• WHAT YOU ARE ASKED TO DO
Exactly the lines below, starting with the one containing "K to G at position 28, overlaid" and going on through the one containing "W to K at position 56, overlaid", must be reproduced, both ends included, and no pictures with them.

MATERIALS PROVIDED START

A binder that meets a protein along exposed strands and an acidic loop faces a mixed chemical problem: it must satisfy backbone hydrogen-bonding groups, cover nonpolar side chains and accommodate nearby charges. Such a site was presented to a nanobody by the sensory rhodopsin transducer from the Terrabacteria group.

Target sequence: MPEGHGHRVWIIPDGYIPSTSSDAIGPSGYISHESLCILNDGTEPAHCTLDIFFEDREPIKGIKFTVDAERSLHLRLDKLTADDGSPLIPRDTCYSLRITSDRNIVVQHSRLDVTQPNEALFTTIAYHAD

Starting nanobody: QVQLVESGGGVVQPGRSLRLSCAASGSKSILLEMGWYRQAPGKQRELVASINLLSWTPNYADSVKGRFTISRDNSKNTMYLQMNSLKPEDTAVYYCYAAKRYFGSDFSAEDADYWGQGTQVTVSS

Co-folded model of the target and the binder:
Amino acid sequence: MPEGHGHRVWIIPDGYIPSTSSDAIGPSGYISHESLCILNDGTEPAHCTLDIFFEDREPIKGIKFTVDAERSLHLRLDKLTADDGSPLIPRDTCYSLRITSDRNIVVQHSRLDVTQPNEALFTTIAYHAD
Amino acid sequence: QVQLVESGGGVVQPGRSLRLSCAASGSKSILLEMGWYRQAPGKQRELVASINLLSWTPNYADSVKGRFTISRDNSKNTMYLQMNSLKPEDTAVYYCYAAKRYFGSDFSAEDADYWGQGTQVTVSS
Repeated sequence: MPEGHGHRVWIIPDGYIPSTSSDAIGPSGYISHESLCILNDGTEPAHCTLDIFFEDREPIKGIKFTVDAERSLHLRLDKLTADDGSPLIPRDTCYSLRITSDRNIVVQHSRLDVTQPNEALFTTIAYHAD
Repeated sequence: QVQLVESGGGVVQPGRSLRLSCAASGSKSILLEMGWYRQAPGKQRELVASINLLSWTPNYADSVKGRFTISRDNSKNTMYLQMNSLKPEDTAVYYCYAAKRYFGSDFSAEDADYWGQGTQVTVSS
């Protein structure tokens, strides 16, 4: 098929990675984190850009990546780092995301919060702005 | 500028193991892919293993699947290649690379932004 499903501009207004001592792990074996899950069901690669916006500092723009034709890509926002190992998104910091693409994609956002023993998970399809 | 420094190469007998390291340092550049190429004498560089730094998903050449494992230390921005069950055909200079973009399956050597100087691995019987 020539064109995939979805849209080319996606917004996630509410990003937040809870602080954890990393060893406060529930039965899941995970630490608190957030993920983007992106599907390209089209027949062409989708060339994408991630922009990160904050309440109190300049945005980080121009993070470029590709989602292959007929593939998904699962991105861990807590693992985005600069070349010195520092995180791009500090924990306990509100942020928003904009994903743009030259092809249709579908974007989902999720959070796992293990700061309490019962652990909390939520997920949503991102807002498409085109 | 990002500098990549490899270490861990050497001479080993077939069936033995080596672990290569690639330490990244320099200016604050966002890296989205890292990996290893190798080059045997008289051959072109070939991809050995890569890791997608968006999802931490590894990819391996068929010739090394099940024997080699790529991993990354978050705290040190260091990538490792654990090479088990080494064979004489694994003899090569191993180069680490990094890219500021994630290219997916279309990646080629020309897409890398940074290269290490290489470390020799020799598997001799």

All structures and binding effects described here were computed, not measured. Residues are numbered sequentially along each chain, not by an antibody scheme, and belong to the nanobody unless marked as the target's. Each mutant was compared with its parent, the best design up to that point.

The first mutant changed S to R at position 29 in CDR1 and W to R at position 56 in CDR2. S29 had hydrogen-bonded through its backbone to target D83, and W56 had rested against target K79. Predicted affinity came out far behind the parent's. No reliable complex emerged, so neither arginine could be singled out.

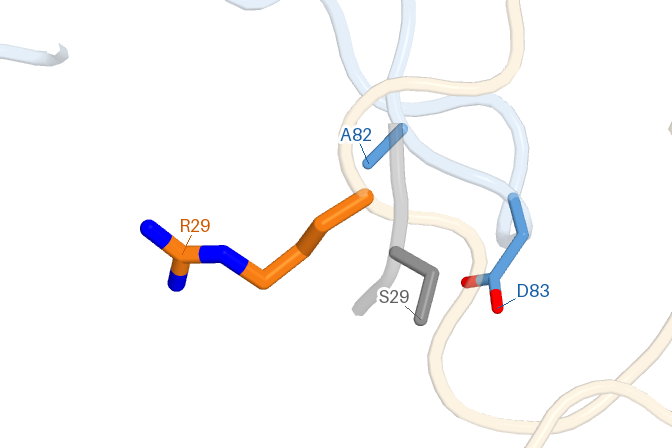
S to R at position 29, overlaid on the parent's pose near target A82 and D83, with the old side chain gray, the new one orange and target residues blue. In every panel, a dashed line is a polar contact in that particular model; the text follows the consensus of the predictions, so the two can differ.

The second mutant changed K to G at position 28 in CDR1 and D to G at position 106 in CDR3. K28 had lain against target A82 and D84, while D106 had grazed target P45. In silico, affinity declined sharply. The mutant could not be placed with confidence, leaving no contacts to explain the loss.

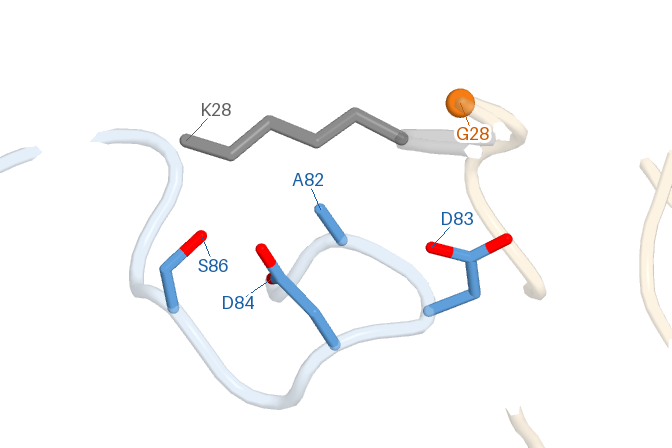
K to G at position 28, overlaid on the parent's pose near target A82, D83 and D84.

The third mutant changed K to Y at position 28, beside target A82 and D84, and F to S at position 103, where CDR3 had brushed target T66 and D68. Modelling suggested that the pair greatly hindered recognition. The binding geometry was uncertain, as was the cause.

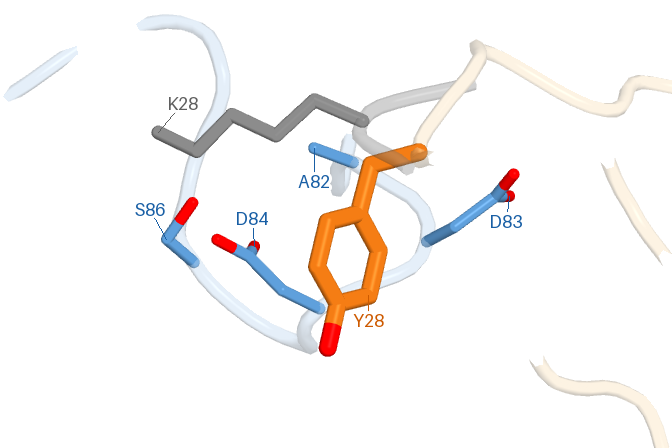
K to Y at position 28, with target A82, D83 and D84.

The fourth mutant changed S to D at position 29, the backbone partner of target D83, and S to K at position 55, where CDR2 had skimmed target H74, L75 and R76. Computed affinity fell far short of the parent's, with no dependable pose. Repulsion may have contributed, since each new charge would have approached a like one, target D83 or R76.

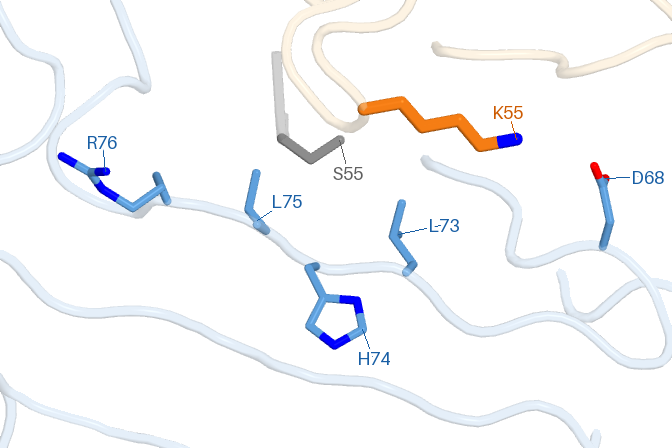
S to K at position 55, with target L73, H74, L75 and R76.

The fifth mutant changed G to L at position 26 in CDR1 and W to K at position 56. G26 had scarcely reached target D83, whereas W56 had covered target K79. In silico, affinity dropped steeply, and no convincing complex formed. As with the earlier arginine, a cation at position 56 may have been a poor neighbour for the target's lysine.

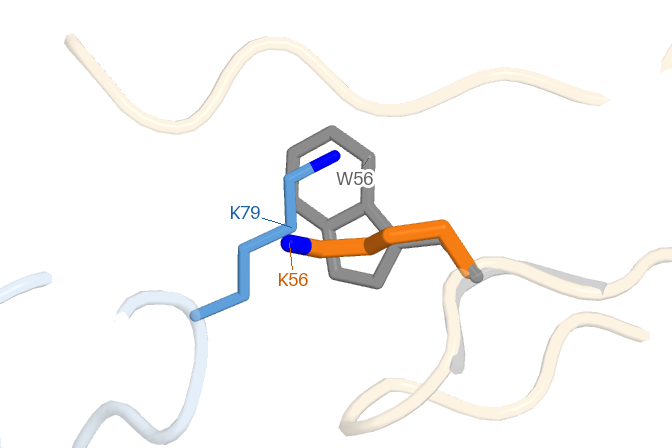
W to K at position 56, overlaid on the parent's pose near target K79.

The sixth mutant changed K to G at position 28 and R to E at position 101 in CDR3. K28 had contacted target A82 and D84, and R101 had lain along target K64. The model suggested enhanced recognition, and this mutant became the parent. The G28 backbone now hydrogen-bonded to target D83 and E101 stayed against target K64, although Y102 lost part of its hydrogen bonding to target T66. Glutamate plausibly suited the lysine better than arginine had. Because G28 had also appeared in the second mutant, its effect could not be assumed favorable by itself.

MATERIALS PROVIDED END

• THE ANSWER
K to G at position 28, overlaid on the parent's pose near target A82, D83 and D84.

The third mutant changed K to Y at position 28, beside target A82 and D84, and F to S at position 103, where CDR3 had brushed target T66 and D68. Modelling suggested that the pair greatly hindered recognition. The binding geometry was uncertain, as was the cause.

K to Y at position 28, with target A82, D83 and D84.

The fourth mutant changed S to D at position 29, the backbone partner of target D83, and S to K at position 55, where CDR2 had skimmed target H74, L75 and R76. Computed affinity fell far short of the parent's, with no dependable pose. Repulsion may have contributed, since each new charge would have approached a like one, target D83 or R76.

S to K at position 55, with target L73, H74, L75 and R76.

The fifth mutant changed G to L at position 26 in CDR1 and W to K at position 56. G26 had scarcely reached target D83, whereas W56 had covered target K79. In silico, affinity dropped steeply, and no convincing complex formed. As with the earlier arginine, a cation at position 56 may have been a poor neighbour for the target's lysine.

W to K at position 56, overlaid on the parent's pose near target K79.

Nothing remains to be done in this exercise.